No negligence having been established by the evidence, there is no occasion to discuss the contributory negligence of plaintiff's ward. The defendants' motion to direct a verdict was properly sustained and the ruling of the trial court is affirmed.
Riedesel v. Koch, 45 N.W.2d 225 (Iowa 1950) – Car-bicycle collision resulting in death of the bicycle operator and the case discusses the no-eyewitness rule. The no-eyewitness rule is that in the absence of eyewitnesses, or of any obtainable direct evidence as to what the deceased did or failed to do by way of precaution, at or immediately before the injury, there arises a presumption or inference that he, [241 Iowa 1317] prompted by natural instinct, was in the exercise of due care for his own safety. Edwards v. Perley, 223 Iowa 1119, 274 N.W. 910; Spooner v. Wisecup, 227 Iowa 768, 288 N.W. 894; Golinvaux v. Burlington, C. R. & N. R. Co., 125 Iowa 652, 101 N.W. 465; Carpenter v. Loetsscher-Jaeger Mfg. Co., 178 Iowa 320, 157 N.W. 938; Sohl v. Chicago, R. I. & P. Ry. Co., 183 Iowa 616, 167 N.W. 159; Platter v. Minneapolis & St. Louis R. Co., 162 Iowa 142, 143 N.W. 992; Wilson v. Chicago, M. & St. P. Ry. Co., 161 Iowa 191, 142 N.W. 54; Dalton v. Chicago, R. I. & P. Ry. Co., 104 Iowa 26, 73 N.W. 349; Gray v. Chicago, R. I. & P. R. Co., 143 Iowa 268, 121 N.W. 1097; Lorimer v. Hutchinson Ice Cream Co., 216 Iowa 384, 249 N.W. 220; Azeltine v. Lutterman, 218 Iowa 675, 254 N.W. 854; Ellis v. Republic Oil Co., 133 Iowa 11, 110 N.W. 20; Low v. Ford Hopkins Co., 231 Iowa 251, 1 N.W.2d 95.

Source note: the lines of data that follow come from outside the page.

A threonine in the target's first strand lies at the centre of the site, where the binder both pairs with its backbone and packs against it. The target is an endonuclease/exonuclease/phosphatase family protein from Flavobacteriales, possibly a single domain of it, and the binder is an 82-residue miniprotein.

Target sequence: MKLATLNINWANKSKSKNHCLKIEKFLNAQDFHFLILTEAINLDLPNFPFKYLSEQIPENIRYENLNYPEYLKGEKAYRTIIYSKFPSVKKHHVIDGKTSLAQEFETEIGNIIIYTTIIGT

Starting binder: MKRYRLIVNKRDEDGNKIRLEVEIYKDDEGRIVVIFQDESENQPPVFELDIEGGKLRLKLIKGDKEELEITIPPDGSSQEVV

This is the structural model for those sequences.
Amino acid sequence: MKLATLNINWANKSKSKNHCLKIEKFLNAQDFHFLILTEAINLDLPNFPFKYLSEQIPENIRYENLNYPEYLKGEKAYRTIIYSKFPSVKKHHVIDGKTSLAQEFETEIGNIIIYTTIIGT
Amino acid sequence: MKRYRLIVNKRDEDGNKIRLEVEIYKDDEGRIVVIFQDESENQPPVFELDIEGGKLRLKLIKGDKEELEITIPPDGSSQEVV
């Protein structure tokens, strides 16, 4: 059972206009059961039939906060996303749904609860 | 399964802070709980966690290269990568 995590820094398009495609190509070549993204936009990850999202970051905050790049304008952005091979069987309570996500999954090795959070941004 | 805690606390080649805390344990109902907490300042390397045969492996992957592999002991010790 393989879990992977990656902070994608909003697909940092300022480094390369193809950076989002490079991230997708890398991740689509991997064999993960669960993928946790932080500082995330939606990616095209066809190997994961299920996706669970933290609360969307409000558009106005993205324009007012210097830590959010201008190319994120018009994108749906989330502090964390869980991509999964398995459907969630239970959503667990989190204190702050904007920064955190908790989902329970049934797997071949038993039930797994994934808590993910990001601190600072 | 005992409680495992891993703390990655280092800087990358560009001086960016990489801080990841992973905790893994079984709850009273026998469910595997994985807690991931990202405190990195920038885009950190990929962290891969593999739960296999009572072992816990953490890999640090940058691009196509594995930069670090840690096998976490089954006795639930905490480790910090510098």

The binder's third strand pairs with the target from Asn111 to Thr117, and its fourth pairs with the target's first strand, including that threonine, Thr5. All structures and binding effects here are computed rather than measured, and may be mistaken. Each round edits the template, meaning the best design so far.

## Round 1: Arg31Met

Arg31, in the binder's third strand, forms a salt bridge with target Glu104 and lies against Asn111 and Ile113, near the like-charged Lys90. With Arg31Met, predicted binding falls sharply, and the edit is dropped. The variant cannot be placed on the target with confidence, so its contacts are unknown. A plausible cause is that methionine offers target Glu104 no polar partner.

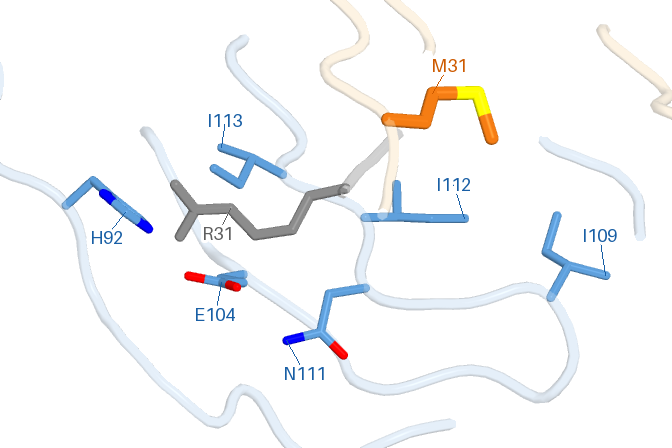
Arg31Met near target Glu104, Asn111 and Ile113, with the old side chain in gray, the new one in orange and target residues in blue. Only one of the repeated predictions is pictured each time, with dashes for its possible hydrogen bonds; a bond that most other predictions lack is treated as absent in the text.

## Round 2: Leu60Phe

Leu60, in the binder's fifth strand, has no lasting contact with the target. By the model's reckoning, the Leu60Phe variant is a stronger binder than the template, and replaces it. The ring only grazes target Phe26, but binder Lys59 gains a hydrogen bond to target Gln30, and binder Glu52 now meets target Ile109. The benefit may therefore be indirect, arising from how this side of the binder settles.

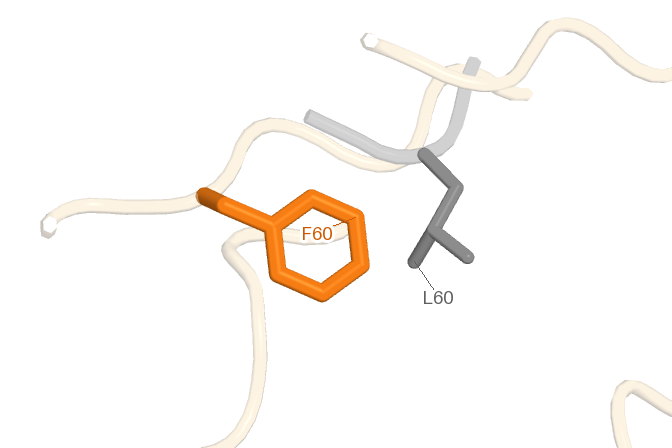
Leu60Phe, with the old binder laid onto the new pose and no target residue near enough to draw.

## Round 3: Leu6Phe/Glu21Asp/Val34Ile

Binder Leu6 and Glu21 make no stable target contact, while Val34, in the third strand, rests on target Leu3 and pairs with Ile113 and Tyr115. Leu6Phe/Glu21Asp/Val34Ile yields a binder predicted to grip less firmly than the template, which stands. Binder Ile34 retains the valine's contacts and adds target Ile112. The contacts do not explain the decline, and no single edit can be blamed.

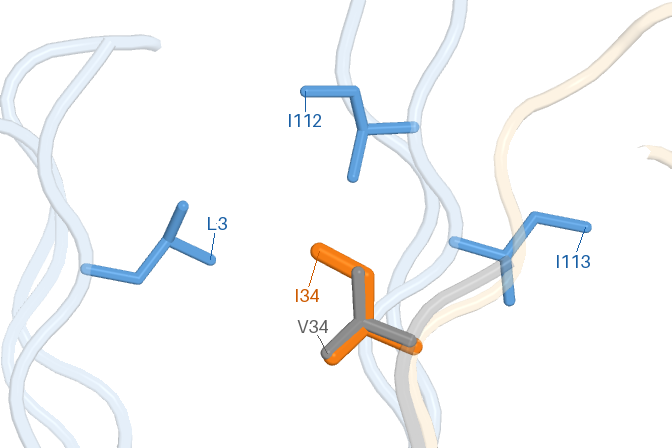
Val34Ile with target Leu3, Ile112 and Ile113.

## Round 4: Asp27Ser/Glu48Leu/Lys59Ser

Coble v. McChane, 8 N.W.2d 755 (Iowa 1943) – This case involves question of whether the failure to follow the rules of the road amounts to negligence per se. City ordinance required a light; the bicycle rider had in hand and turned on, a flashlight.
Luse v. Nickoley, 3 N.W.2d 503 (Iowa 1941) - Addresses an excessive rate of speed of the vehicle and proximate cause evaluation.
Luse v. Nickoley, 1 N.W.2d 205 (Iowa 1941) - See above.
When case law is involved as always lay persons need to obtain proper legal advice. Lawyers not familiar with this area of the law should do the same and refer earlier, rather than later.